Yamaha PM1D ghosts into Her Majesty’s Theatre, as Phantom Of The Opera undergoes fast technical refit

Nov, 2008

For 22 years, Andrew Lloyd Webber’s Phantom Of The Opera has been wowing audiences at London’s Her Majesty’s Theatre. But sound technology has seen many advances in that time and May 2008 saw a technical refit of the show featuring an all-new audio system, with a Yamaha PM1D digital console at front of house.

Chris Jordan, head of audio at Blitz Sound and Vision, was instrumental in the supply and installation of Phantom of the Opera’s original Cadac analogue console, back in 1986. So it’s appropriate that he was also key in supplying its 21st century replacement.

“The PM1D was the choice of Mick Potter, who designed the new sound system for Phantom,” says Chris. “He has a long history with Yamaha consoles, as we do at Blitz, so we were pleased to continue our association with both the production and Yamaha by supplying the new console.”

Phantom Of The Opera’s technical refit was accomplished in just four days, a remarkable feat considering the complexity of modern West End sound design.

“Three weeks prior to the show temporarily closing, a crew was pre-wiring the new system around the old one,” says Chris. “But it was still a major achievement to have an entire new system in and running in such a short space of time.

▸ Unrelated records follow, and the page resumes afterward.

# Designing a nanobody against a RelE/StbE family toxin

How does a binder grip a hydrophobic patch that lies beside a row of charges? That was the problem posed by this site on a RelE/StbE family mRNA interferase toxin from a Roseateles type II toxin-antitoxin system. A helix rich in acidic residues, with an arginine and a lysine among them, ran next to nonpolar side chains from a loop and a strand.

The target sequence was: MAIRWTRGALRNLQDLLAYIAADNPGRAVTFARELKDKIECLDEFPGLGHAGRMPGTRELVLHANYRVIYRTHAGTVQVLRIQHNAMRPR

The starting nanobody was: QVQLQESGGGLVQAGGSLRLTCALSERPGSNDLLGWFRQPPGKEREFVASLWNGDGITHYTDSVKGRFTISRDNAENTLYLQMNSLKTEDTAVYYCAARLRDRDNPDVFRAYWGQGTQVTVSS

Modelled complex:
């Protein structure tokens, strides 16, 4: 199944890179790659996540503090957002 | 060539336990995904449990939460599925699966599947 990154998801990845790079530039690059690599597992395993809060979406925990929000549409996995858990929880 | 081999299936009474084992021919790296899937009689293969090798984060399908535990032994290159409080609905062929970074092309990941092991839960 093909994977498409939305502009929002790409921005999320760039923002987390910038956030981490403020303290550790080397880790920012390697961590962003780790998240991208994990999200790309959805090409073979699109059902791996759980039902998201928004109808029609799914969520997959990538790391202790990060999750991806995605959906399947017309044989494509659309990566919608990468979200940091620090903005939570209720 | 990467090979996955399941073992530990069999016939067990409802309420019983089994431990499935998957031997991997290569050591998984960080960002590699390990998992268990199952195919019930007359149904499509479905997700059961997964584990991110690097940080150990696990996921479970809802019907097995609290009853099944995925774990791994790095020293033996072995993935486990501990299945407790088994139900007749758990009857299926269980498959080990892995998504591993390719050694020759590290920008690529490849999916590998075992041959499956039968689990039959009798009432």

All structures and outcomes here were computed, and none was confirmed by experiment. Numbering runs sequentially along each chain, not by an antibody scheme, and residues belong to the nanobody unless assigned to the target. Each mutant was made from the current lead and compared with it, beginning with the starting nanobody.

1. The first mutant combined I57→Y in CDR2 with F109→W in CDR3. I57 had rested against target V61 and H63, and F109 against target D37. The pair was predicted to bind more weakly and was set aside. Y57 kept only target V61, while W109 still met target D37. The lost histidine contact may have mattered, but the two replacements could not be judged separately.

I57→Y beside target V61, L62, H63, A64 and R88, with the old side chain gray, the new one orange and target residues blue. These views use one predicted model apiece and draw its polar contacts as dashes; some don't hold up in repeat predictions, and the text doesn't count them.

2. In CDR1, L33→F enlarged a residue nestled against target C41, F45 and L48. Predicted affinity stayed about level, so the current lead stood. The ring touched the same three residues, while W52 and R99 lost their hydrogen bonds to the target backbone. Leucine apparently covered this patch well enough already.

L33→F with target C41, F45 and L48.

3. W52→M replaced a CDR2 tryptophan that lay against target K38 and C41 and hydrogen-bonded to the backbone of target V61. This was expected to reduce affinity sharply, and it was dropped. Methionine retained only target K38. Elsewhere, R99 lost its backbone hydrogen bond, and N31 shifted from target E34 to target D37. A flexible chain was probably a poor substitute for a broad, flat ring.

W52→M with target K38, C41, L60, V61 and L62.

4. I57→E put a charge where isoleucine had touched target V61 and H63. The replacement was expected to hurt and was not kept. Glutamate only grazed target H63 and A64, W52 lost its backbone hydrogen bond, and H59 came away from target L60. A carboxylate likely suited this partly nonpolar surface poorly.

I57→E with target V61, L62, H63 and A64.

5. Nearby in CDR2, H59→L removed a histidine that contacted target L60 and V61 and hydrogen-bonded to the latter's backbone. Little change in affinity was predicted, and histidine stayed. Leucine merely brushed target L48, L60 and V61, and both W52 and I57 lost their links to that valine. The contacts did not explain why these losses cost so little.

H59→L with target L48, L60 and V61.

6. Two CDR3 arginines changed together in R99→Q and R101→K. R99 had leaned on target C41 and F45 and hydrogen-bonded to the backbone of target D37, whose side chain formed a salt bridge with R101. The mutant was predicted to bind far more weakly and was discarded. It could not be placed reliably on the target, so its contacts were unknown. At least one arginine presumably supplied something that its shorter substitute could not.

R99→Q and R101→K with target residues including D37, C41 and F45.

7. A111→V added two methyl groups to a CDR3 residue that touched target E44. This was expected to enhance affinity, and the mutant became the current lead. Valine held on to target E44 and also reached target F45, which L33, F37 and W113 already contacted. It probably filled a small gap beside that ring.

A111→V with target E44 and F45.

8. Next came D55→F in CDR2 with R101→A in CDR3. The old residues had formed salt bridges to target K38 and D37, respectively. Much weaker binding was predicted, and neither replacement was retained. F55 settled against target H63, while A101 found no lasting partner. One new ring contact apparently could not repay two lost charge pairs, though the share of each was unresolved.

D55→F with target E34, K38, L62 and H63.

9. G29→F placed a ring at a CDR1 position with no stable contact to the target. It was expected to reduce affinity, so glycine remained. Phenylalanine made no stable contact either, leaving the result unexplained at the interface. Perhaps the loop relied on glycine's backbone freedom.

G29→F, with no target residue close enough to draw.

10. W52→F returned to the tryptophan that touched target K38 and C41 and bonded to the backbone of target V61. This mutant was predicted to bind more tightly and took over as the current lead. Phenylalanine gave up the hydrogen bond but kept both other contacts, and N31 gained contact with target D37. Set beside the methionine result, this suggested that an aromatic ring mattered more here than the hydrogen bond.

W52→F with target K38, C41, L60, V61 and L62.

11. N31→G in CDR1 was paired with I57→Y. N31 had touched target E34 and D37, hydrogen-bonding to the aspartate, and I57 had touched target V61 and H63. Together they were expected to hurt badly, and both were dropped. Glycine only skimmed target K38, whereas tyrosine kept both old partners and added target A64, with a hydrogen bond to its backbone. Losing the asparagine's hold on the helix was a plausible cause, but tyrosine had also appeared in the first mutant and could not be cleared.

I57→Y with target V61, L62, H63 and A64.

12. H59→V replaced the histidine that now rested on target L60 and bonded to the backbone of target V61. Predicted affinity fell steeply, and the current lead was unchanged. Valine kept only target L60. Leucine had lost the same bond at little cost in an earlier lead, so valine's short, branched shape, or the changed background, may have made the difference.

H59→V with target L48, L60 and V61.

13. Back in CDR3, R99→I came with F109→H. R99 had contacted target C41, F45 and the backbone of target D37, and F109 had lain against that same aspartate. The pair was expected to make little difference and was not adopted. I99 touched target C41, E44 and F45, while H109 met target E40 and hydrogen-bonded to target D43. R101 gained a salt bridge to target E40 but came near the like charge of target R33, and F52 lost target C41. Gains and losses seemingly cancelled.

And I cannot overstress how marvellous the team at Yamaha was in its support of us, in what was a very time-constrained project.”

A key factor in the decision to replace the audio system was that consumer audio technology has changed just as much in professional applications.

“Audience expectations are now completely different to what they were two decades ago,” says Chris. “No disrespect to the original Phantom system, but people are now used to being able to do remarkable things with audio in their everyday lives, so the vastly enhanced control achievable with the PM1D reflect what people are now used to - and indeed expect.”

He continues: “Greatly improved dynamics and sound quality are also possible - for example, the orchestra now has two microphones on each stringed instrument, a close mic and one which allows a little more ambience. That would have been possible with the analogue system, but a great deal more difficult.”

The PM1D installation features twin ‘brains’, which offer full redundancy, plus high quality analogue-digital inputs and full floating point processing, outputting to a mixed Meyer / d&b rig of over 100 surround speakers. With most of the effects processing being done on board the PM1D, just two TC Electronic digital Reverb 6000s were supplied for use as outboard processors.

So with the refit completed, what has been the reaction of audiences? And does Chris Jordan think the PM1D will serve Phantom Of The Opera for another two decades?

“I heard the first night with the new system sounded great,” he smiles adding, “And the PM1D is a mature technology. I have full confidence it will be there for some years to come. Yamaha’s obsession with reliability gives us complete confidence in the product.

“And on top of that, their backup is fantastic, the response from the team is amazing, it’s always very fast.”